Why can't we just play around with stuff in our final project? Oh, you can and you will. But sometimes you'd rather practice that Jeter jump-throw on the playground behind an abandoned building than during Game 1 of the ALCS on national television.


So what is Xcode? Xcode is Yankee Stadium, Wrigley Field, Fenway Park. It's where you code the apps that will one day exist in the App Store. Unlike playgrounds which exist as is, Xcode has the ability to include files from your hard drive, to reach out to the web, and more. Playgrounds are games of pepper: Xcode is a full nine and extras if necessary.
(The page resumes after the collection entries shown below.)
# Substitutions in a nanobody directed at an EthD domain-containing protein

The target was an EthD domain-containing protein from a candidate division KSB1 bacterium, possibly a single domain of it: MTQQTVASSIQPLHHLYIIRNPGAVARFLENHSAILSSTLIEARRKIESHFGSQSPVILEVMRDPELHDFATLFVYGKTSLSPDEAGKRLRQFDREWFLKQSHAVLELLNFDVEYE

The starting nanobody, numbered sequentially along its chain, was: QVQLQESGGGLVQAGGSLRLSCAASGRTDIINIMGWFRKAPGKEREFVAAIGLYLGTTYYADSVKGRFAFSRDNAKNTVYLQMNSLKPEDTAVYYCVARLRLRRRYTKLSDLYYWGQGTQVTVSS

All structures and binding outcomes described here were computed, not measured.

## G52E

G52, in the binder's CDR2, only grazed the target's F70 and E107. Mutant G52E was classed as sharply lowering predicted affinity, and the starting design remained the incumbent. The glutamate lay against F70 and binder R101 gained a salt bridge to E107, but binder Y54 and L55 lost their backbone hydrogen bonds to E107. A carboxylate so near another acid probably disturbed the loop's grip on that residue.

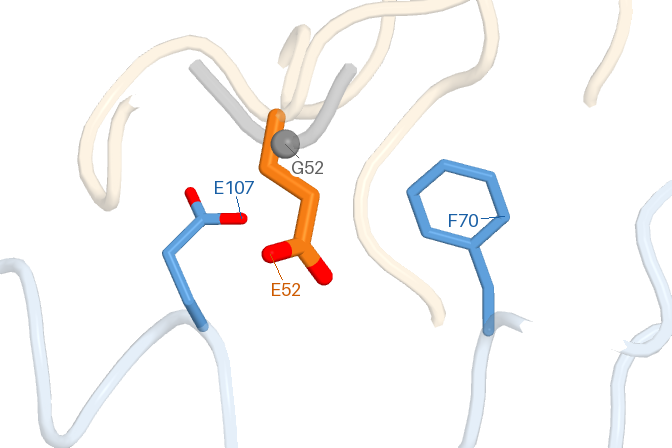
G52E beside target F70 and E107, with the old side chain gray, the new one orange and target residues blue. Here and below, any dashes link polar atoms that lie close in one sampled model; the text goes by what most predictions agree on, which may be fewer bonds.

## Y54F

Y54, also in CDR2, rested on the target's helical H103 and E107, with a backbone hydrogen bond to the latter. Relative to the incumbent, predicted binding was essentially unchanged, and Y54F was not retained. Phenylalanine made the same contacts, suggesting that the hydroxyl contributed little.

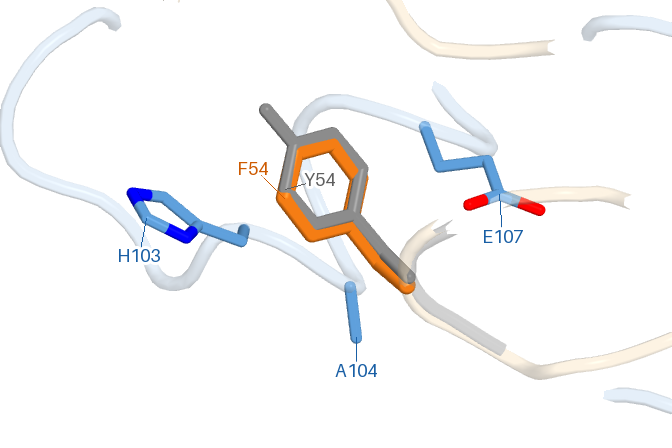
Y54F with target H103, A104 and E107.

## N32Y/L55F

If Wrigley is a ballpark, Xcode is an IDE. What is an IDE?  It is an Integrated Development Environment which is a fancy way of saying it's where you code software. Here's Wikipedia's definition:


And to give you a visual, here is Sublime Text 3, a popular text editor, where a developer would normally write code:


What you see here is code written in Python. And here is Swift code written in Xcode:


What similarities and differences do you see? Let's start with similarities. Both have examples of code written in them. In Sublime Text, all you see is code. In Xcode, you see code in the second panel from the right. 

And the differences? The biggest difference is what the other three panels in Xcode can do for you that regular text editors do not. 

On the far left panel there is a list of all the different files created for this project, these include assets such as images, videos, and sound files, it includes the storyboard which is what you see in the panel second from the left which acts as a visual of what you are building. It includes the actual files where you write code like what you see in the panel second from the right. And that just covers the highlighted blue folder in the upper lefthand corner of Xcode. To the right of that highlighted blue folder are seven more icons adding even more functionality from what errors or warnings there are and what they have to say, to a search function to find whatever it is you may be looking for, to the break point navigator that details where you have installed specific areas where the code should stop running so you can identify bugs. 

In short, text editors are like pitchers that strike out or walk everyone and IDEs like Xcode are pitchers that make use of their fielders to save their arms. Or what Crash Davis told Nuke here:




So relax. This game is fun goddammit. It's fun.

Going forward we are going to dig deeper into Xcode before returning to structures and classes.